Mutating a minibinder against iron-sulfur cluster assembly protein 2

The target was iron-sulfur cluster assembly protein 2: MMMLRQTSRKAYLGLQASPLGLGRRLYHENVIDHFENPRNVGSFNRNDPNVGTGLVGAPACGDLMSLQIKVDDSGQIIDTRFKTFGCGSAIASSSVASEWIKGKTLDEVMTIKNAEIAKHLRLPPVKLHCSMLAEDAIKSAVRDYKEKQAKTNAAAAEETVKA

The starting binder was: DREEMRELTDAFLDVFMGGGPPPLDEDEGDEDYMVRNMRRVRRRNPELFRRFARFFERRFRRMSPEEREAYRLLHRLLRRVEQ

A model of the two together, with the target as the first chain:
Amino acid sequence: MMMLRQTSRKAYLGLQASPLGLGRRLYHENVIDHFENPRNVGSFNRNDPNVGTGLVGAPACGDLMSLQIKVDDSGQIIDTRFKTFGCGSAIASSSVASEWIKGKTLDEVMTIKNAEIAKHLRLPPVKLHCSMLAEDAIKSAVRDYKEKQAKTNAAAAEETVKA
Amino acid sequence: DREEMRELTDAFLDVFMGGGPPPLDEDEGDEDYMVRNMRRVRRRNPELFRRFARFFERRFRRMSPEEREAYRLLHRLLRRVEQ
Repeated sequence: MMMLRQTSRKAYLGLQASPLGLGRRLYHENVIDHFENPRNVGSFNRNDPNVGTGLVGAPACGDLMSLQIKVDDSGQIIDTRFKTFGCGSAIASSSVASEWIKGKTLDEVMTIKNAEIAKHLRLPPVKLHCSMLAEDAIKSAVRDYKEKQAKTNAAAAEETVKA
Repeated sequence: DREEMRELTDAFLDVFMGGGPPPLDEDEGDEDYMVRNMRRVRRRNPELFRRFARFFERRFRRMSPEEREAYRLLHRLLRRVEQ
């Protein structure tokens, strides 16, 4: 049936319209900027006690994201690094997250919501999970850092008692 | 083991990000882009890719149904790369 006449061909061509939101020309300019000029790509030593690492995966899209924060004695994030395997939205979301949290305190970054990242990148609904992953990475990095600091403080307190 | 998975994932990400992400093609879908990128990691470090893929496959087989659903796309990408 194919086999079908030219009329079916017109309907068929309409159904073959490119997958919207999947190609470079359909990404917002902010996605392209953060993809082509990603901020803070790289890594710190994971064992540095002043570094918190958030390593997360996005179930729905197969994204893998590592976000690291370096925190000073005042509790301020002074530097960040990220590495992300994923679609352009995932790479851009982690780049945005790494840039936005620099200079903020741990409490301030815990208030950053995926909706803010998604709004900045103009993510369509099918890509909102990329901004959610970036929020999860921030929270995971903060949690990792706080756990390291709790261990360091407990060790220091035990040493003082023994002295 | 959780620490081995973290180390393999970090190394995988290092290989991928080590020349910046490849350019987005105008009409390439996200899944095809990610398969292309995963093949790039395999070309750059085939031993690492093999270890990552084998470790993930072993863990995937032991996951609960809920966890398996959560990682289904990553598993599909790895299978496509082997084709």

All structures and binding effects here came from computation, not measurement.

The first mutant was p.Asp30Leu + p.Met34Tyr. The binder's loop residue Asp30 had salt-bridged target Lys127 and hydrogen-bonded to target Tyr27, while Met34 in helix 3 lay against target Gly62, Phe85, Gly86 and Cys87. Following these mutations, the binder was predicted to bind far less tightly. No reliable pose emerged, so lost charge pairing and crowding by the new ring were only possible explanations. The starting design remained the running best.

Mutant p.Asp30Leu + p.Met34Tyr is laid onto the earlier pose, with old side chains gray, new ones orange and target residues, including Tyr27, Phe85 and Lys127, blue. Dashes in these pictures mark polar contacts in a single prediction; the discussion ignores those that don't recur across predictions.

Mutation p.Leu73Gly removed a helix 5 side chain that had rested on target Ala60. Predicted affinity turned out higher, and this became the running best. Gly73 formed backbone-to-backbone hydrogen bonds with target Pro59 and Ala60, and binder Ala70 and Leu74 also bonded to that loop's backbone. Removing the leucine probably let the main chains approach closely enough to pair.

----

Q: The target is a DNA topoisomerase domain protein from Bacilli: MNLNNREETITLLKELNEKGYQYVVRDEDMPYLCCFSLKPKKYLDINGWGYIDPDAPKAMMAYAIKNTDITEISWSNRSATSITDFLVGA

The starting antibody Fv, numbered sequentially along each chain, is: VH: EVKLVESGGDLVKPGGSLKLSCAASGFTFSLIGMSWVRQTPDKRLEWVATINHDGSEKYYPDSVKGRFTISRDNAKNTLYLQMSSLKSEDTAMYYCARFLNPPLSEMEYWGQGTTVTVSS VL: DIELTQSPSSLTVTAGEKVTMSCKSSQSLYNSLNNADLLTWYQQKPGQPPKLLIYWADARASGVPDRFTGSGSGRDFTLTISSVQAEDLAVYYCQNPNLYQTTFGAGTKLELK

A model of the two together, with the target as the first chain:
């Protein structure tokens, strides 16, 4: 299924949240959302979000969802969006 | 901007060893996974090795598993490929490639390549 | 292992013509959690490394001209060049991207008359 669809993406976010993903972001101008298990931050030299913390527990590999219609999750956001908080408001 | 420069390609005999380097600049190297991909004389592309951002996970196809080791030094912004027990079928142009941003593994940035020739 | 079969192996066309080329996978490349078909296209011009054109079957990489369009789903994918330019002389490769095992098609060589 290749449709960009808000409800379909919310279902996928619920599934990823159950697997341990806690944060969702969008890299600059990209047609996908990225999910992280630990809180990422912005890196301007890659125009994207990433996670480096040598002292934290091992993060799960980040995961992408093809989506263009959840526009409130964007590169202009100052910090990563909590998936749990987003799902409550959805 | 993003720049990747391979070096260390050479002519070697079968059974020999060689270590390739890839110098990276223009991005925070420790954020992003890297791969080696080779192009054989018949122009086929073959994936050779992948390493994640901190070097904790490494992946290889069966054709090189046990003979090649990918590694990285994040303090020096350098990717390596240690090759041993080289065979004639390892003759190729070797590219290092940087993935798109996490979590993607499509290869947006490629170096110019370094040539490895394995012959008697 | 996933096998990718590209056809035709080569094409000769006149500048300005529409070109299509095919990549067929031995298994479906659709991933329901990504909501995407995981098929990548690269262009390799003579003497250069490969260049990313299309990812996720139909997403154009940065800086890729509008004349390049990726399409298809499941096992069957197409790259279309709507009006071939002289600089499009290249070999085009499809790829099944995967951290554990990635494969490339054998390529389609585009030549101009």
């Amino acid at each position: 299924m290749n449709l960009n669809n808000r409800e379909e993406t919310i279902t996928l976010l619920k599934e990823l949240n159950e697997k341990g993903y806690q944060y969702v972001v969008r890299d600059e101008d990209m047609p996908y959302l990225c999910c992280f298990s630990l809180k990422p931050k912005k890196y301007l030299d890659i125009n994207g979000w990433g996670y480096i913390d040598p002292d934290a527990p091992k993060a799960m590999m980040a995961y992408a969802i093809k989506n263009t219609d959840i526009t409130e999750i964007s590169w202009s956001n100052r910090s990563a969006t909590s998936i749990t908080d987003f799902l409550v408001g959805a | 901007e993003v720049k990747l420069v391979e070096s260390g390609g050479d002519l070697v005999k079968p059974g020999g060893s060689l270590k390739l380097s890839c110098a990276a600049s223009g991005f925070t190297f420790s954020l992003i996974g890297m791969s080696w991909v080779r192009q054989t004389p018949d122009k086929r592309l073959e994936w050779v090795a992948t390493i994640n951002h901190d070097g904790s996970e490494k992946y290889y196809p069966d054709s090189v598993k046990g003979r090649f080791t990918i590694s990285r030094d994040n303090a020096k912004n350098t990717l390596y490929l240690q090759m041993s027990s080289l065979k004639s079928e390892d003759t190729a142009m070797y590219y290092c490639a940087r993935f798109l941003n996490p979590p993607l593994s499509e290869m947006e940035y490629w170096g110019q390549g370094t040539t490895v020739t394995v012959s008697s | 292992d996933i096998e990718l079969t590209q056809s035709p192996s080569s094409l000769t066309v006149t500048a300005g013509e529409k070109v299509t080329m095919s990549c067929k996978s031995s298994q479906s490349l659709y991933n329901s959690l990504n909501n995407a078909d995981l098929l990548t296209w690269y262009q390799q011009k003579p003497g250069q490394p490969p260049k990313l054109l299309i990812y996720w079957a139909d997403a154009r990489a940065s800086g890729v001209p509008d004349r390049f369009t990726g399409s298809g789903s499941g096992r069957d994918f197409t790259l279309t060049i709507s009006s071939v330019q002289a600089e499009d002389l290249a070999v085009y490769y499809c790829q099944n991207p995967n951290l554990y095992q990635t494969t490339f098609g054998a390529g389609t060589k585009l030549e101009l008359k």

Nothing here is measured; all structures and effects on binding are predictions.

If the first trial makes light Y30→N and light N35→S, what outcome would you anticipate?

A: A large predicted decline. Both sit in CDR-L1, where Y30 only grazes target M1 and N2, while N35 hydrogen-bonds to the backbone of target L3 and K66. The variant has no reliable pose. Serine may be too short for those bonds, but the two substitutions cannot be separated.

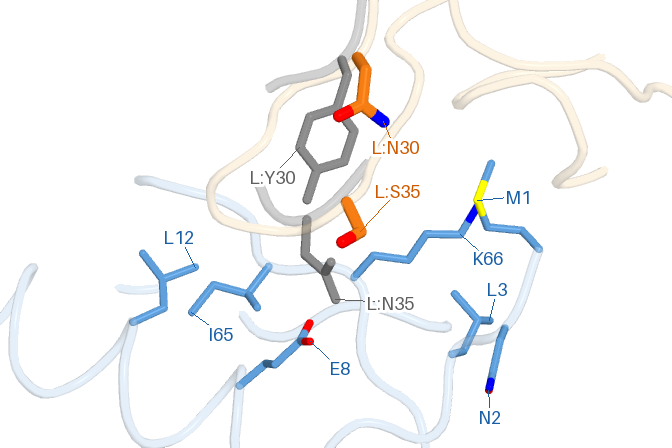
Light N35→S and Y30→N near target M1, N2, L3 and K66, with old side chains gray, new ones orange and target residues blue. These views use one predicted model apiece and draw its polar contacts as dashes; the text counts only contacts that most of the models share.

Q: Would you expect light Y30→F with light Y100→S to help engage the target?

----

- [Problem details]: The line above containing "Light N35→S and", the line containing "Q: Would you", and every line between them are to be transcribed exactly; no other line is wanted.

- [Task answer]:
Light N35→S and Y30→N near target M1, N2, L3 and K66, with old side chains gray, new ones orange and target residues blue. These views use one predicted model apiece and draw its polar contacts as dashes; the text counts only contacts that most of the models share.

Q: Would you expect light Y30→F with light Y100→S to help engage the target?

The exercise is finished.